Heute morgen hat sich meine Vorstellung von Moral etwas ins unmoralische verschoben. Das war noch vor dem Frühstück, ich habe jemand anderem etwas Schlechtes gewünscht und schäme mich nicht.

Es war in der Regionalbahn. Zum Hintergrund: Ich erkaufe mir jeden Monat für 77 Euro ein bisschen Seelenfrieden beim HVV. So teuer ist die Monatskarte und der Preis ist okay. Denn die Alternative ist, so dachte ich, dass ich ohne Karte vom Schaffner an die Polizei ausgeliefert werde, die mich zur Strafe schüttelt, in Handschellen abführt, in eine Zelle sperrt und mich die Nacht über dort behält. Soweit die Theorie.

Und nun zurück zur Moral. Ich sitze also in der Bahn, nebenan sitzt eine Frau, es kommt ein Schaffner. Sie: "Ich habe keine Fahrkarte. Und ich kann mich auch nicht ausweisen." Er: "Hm. Und was machen wir da?" Sie: "Das weiß ich nicht. Ich muss aber auch nur eine Station fahren." Er: brummt und geht weiter. Und ich finde 77 Euro plötzlich doch ganz schön viel Geld.
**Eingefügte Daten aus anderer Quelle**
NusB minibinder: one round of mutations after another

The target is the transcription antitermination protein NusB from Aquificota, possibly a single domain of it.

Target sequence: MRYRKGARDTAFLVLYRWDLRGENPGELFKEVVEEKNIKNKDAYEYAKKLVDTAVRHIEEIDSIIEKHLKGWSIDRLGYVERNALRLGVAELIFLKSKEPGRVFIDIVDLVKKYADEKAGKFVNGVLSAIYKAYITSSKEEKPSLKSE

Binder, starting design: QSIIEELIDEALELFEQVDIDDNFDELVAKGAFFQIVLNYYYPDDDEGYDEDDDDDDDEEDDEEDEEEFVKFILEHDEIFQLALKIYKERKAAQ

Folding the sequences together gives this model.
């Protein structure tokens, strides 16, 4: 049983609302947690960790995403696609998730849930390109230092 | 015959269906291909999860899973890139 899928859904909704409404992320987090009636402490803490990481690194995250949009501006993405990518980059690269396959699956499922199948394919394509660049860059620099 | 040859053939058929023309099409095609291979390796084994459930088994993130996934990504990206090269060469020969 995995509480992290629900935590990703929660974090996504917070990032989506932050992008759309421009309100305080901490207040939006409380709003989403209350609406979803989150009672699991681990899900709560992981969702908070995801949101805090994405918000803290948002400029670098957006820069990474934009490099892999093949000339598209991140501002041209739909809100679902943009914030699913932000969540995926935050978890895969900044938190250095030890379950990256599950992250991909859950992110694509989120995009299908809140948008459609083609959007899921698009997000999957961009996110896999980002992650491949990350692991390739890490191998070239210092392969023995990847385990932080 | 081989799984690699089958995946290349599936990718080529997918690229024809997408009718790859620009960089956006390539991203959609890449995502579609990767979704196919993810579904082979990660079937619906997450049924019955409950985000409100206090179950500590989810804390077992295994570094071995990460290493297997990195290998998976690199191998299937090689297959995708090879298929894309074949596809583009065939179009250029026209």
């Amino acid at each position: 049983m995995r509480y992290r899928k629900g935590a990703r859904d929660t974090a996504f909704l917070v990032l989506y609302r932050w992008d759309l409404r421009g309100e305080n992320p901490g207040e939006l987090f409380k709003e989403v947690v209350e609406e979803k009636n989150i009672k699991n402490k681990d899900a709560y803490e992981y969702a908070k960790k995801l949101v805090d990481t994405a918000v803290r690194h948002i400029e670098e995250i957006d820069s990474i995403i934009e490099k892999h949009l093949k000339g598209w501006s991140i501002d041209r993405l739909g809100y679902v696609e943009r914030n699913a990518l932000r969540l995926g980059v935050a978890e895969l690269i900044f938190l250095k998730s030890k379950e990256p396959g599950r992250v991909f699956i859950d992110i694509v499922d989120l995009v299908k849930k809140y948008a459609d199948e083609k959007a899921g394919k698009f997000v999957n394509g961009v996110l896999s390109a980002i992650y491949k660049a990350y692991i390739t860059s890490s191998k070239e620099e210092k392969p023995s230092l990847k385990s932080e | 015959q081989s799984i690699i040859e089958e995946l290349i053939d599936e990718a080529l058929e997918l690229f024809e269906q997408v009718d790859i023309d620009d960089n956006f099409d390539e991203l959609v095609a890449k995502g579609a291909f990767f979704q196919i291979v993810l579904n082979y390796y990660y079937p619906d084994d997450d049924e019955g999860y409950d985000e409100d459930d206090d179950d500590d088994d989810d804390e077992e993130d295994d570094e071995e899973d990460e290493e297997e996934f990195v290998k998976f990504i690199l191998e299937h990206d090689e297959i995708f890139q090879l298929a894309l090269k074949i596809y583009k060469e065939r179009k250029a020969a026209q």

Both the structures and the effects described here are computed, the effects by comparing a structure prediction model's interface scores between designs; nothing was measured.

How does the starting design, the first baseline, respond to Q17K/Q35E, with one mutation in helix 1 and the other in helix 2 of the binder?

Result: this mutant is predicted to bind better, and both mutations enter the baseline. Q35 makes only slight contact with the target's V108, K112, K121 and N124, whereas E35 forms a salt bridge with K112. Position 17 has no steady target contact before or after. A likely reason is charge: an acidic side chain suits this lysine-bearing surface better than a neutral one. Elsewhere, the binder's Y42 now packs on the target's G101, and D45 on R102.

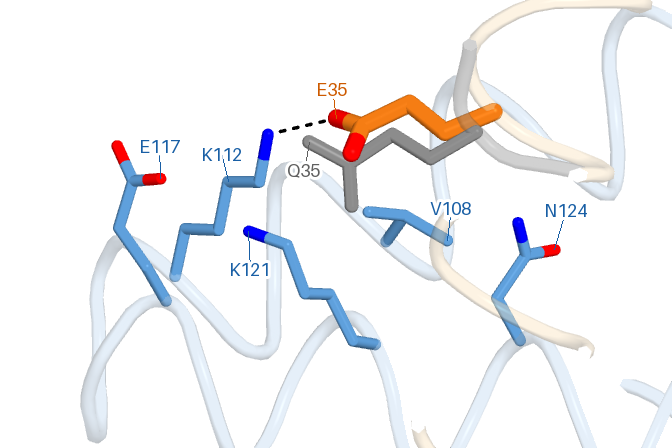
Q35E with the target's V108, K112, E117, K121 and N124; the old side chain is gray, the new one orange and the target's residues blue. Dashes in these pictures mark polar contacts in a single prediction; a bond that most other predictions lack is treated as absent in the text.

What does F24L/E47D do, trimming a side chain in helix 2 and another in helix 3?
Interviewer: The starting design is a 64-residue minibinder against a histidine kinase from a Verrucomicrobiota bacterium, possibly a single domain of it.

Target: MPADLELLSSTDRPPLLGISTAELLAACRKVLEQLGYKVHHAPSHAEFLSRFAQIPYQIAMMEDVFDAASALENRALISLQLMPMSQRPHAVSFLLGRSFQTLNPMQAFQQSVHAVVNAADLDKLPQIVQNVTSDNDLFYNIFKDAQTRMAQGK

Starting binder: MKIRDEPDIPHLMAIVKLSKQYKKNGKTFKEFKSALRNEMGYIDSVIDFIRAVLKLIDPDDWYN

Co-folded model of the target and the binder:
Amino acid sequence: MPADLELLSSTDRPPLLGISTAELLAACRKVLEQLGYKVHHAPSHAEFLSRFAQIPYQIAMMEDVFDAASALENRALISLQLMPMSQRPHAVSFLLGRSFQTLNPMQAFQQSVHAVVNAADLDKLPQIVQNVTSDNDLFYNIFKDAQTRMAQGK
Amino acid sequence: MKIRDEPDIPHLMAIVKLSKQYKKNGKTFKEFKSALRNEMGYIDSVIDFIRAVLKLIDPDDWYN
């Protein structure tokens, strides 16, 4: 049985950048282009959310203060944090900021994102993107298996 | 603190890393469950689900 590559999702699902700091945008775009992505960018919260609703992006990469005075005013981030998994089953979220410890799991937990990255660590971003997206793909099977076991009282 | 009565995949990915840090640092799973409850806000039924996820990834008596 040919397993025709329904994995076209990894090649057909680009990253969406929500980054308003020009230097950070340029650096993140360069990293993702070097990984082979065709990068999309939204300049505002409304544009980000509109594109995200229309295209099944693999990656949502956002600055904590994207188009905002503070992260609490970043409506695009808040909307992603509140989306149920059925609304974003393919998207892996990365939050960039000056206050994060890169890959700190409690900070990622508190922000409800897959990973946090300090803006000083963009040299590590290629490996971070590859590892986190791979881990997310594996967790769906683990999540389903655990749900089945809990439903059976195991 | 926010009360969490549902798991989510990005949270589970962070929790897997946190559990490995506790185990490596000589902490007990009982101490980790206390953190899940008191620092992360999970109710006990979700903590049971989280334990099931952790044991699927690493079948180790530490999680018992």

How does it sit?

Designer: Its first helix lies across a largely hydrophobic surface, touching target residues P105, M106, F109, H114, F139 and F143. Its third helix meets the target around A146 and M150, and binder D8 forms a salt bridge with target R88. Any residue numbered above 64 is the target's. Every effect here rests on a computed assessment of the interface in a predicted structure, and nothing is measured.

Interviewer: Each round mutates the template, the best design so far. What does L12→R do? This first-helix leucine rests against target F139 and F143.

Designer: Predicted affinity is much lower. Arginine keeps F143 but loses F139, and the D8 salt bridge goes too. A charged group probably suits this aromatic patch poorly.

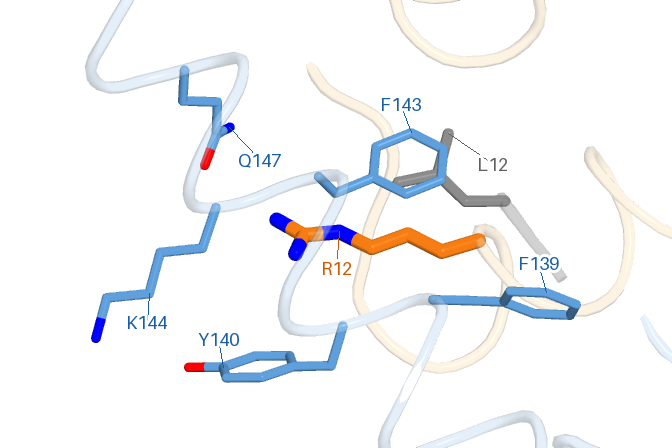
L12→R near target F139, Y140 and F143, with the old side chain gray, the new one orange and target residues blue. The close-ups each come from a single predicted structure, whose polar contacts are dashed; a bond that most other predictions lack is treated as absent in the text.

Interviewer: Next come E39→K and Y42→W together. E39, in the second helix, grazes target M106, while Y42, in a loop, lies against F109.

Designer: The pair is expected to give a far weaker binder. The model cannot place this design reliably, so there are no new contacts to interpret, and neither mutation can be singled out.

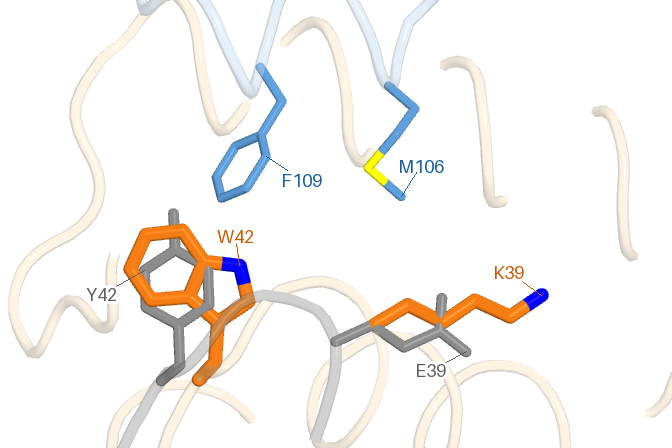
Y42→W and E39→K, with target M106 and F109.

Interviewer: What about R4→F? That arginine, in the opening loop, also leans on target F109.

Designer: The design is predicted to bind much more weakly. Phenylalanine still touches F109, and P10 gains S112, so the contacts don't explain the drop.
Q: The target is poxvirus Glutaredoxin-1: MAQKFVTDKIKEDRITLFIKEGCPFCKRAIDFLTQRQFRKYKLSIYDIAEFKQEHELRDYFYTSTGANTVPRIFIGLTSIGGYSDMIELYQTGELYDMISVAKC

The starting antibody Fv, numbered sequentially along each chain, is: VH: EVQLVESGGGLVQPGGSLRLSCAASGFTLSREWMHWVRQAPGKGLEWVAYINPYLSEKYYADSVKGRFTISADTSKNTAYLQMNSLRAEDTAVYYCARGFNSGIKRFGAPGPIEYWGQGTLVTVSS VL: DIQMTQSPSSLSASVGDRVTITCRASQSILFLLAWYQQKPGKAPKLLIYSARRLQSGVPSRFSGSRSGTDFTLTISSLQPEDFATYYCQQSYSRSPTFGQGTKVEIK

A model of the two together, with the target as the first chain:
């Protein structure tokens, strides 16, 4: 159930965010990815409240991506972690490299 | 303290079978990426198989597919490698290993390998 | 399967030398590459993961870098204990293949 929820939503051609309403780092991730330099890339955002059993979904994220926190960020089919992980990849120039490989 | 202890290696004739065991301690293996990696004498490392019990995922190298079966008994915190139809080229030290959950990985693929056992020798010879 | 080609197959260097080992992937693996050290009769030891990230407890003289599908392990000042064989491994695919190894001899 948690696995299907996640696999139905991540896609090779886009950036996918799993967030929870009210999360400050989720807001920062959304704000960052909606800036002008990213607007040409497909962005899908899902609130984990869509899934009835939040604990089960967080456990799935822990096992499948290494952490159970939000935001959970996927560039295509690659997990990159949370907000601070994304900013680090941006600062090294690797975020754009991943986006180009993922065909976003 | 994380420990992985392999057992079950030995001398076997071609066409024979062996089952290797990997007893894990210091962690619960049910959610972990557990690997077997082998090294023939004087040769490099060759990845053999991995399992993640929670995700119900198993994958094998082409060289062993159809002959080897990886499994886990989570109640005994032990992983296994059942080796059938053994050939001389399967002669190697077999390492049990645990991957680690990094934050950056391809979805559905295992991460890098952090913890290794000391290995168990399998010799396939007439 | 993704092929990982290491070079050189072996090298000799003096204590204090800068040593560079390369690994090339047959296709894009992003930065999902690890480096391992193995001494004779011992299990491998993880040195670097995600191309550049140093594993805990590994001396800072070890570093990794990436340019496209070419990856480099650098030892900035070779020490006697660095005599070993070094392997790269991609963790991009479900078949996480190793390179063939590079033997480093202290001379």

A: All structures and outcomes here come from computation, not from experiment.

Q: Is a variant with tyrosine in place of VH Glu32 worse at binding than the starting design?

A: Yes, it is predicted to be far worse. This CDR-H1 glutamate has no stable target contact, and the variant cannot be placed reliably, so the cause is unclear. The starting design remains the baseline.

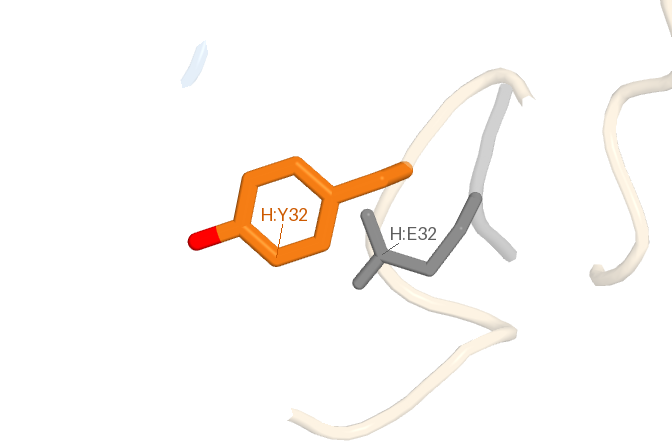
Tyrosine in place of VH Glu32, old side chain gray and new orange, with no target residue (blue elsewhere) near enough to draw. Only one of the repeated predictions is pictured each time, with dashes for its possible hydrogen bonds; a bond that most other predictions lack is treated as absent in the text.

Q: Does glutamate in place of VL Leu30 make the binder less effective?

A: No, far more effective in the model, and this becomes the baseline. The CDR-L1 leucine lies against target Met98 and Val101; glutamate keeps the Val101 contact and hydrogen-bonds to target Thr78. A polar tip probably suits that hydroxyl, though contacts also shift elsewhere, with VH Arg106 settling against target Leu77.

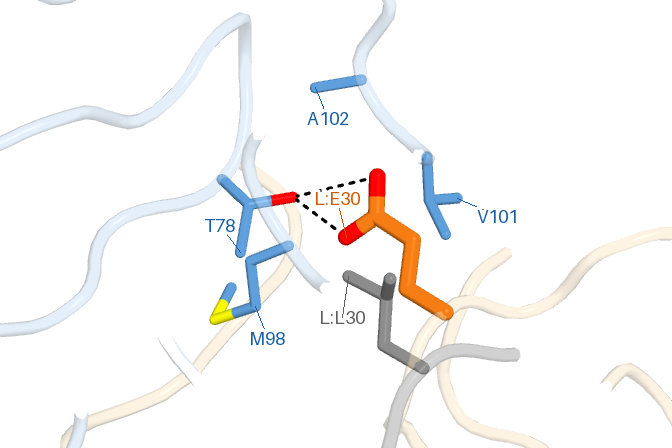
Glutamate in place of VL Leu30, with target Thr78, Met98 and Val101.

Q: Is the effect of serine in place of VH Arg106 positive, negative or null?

Nun weiß ich, dass man das, so als Mensch, auch sehr freundlich finden kann vom Schaffner. Und ich weiß, wie unsympathisch es ist, das nicht freundlich zu finden, sondern sich aus egoistischen Gründen darüber zu ärgern. Aber wissen Sie was? Mir egal. Vielleicht muss man nicht immer sympathisch sein. Man braucht ja auch nicht immer eine Fahrkarte.